Проект "Стокгольмский синдром" | страница 11
— Ты рано, — с порога заявляет подруга, сама вся при всем параде.
— Выполнила свою часть и, вуаля, я тут, — улыбаюсь, когда прохожу мимо нее. — Я буду готова через десять минут, — подмигиваю, предвкушая нашу вылазку. Ирина рассмеялась, но согласно кивнула, затем продолжила наносить косметику на лицо, завершая финальные штрихи помадой алого цвета. Поднявшись на второй этаж, быстро приняла душ, смывая с себя трудный день. Я все еще ощущаю дискомфорт в животе, хотя во время танца боль притихла, и совершенно позабыв о ней, бежала домой, но сейчас, будто снова нарастает. Порывшись в аптечке, приняла пару таблеток обезболивающих, надела джинсы и простую майку.

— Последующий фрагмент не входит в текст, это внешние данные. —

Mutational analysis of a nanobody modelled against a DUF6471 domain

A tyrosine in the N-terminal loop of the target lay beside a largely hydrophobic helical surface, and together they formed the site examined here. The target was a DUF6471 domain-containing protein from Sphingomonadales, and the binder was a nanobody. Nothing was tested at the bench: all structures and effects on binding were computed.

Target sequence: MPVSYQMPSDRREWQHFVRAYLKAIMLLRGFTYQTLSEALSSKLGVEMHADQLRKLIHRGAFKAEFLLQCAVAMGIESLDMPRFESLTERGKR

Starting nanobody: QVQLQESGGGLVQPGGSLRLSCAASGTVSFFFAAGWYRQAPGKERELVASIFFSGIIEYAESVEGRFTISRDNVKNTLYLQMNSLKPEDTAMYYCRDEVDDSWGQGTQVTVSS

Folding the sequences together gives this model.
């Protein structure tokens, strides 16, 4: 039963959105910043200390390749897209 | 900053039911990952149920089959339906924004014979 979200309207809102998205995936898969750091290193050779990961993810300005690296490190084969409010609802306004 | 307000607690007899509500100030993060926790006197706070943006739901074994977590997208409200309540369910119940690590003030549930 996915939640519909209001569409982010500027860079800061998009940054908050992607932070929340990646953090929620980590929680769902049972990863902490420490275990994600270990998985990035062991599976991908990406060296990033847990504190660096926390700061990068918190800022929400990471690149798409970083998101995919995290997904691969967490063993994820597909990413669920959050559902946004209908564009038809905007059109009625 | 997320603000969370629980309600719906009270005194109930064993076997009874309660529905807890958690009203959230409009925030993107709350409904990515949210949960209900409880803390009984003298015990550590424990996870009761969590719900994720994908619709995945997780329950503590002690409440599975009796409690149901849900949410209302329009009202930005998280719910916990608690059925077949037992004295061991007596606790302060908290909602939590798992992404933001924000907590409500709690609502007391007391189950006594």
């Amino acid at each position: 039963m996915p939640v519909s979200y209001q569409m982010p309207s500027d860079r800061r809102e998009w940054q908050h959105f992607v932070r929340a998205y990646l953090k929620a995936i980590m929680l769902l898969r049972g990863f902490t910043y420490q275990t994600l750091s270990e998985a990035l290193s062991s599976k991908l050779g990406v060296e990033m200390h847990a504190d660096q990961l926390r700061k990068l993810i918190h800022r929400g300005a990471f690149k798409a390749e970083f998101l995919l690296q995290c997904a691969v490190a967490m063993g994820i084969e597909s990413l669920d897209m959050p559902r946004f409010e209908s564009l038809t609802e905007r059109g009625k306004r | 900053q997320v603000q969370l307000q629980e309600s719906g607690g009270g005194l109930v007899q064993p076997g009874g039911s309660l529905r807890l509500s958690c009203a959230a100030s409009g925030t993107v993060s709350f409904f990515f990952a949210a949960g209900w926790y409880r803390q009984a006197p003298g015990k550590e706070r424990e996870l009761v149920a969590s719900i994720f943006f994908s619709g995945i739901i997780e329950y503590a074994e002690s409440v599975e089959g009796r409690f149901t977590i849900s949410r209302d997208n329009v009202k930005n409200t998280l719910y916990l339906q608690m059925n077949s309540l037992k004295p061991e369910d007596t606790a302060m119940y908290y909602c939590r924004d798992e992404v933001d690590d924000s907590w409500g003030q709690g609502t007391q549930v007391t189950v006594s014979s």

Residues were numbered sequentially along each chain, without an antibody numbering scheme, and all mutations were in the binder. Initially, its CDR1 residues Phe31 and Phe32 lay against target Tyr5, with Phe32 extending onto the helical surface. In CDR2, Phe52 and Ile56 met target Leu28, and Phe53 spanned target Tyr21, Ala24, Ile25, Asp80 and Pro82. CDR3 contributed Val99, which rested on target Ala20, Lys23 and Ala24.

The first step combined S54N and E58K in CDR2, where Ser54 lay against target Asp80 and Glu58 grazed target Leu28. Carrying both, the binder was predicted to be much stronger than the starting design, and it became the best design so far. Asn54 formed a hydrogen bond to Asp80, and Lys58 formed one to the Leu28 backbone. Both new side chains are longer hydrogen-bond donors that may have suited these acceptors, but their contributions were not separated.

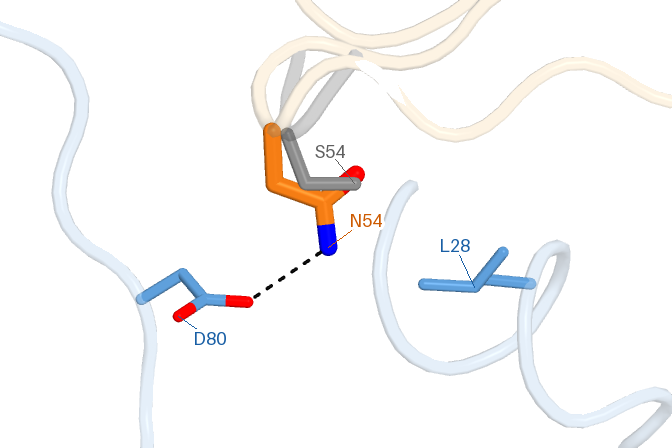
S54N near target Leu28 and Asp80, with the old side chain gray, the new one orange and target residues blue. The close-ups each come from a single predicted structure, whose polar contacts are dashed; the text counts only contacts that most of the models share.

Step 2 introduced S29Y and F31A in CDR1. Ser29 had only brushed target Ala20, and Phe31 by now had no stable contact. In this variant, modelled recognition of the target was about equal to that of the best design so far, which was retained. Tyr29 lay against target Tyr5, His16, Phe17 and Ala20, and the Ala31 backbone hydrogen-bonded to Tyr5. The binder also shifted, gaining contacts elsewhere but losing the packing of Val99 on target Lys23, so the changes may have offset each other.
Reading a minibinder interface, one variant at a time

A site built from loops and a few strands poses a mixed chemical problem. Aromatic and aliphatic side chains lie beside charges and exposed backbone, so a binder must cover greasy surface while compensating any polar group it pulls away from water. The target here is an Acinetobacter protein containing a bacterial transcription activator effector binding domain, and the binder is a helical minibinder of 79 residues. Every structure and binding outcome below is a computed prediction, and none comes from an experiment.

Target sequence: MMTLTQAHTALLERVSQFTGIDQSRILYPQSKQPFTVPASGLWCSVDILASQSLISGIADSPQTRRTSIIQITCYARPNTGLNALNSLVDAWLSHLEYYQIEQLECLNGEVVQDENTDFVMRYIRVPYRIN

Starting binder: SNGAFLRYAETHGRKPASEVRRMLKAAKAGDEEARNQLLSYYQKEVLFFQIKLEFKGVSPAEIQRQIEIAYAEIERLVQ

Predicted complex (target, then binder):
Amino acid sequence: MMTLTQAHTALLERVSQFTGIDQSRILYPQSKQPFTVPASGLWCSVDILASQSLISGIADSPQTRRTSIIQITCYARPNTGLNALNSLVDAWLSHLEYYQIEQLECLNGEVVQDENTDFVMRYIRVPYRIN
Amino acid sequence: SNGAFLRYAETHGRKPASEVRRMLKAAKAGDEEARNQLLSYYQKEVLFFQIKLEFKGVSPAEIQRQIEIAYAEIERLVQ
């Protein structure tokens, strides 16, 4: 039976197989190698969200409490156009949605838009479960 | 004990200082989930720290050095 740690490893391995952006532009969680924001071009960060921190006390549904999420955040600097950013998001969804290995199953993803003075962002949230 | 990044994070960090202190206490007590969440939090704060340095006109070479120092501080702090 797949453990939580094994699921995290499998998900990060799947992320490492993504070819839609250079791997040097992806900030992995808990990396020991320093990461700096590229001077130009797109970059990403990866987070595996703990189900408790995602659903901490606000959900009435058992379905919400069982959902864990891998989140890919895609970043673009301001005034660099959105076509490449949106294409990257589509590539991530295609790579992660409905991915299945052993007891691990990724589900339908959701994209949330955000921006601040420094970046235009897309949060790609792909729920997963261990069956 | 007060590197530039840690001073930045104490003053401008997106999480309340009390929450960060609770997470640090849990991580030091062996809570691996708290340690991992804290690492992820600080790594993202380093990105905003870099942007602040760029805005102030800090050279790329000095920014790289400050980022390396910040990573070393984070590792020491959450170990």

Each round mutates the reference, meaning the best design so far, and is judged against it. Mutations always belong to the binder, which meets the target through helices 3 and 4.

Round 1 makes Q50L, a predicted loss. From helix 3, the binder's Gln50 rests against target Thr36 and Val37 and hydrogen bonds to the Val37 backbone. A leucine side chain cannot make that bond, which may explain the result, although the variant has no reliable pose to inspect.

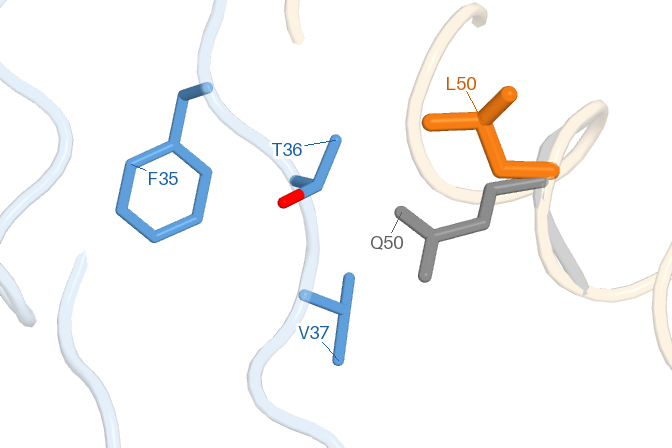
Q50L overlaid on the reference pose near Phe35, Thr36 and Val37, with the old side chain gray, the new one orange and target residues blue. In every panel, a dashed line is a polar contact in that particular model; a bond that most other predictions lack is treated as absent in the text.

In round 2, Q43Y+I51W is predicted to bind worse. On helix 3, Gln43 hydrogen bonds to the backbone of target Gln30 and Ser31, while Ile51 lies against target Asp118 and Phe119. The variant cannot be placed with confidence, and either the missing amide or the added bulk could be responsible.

— Ты серьезно? — Ирина скептически уставилась на меня. А я оглянулась, не понимая в чем дело. — А в твоем гардеробе платья не водятся? Ну это совсем не смешно, Оль, — чуть ли не с досадой говорит, а я только ухмыляюсь и отрицательно машу головой.
— Никаких платьев, — отчетливо проговариваю, — и так сойдет. — Раздается сигнал машины, оповещая нас о прибытии такси.
— Ладно, — Ира озорно хлопает в ладоши, лукаво кривит губы в улыбке. — Идем, — подхватывает меня за руку, и мы обе мчимся на выход.
В Париже много красивых и замечательных мест, но ночью город оживает, словно птица феникс возрождается из пепла. В основном молодежь спешит занять злачные места в популярных клубах, в один из которых меня везет Ирина, строго держа это в тайне. В машине звучит песня, и слова на французском языке льются с любовью. Певец признается в своих чувствах к девушке, воспевая о вечной и неразлучной судьбе, уготованной для них двоих. И мне становится тоскливо, несмотря на смех подруги над какой-то шуткой, сказанной минутой ранее и пролетевшей мимо моих ушей. Скучаю по Леониду. Каждый раз, когда он уезжает за пределы города, мне кажется, будто отрывают часть меня. Я достаю из сумочки телефон, прокручивая контакты и останавливаясь на номере мужа, замираю. Позвонить не решаюсь, побоявшись, вдруг Леонид сейчас на одном из приемов с пациентом. Пусть он всегда ставит на беззвучно, но это может сбить его с мысли, или начнет волноваться, и это скажется на результатах его работы. Для Островского работа является неотъемлемой частью, помогая психически больным людям адаптироваться к реальному миру, который для них представляется жутким лабиринтом. Но сам Лёня уверен, что невозможно вытащить того, кто сам порой себя вгоняет в рамки, и потом представляет угрозу для остальных. Каждый пациент со своей историей жизни, и углубляясь в нее, мужу тяжело сказать человеку, что он безнадежен, а так, по крайней мере, дарит иллюзию, ради которой больные верят в лучшее.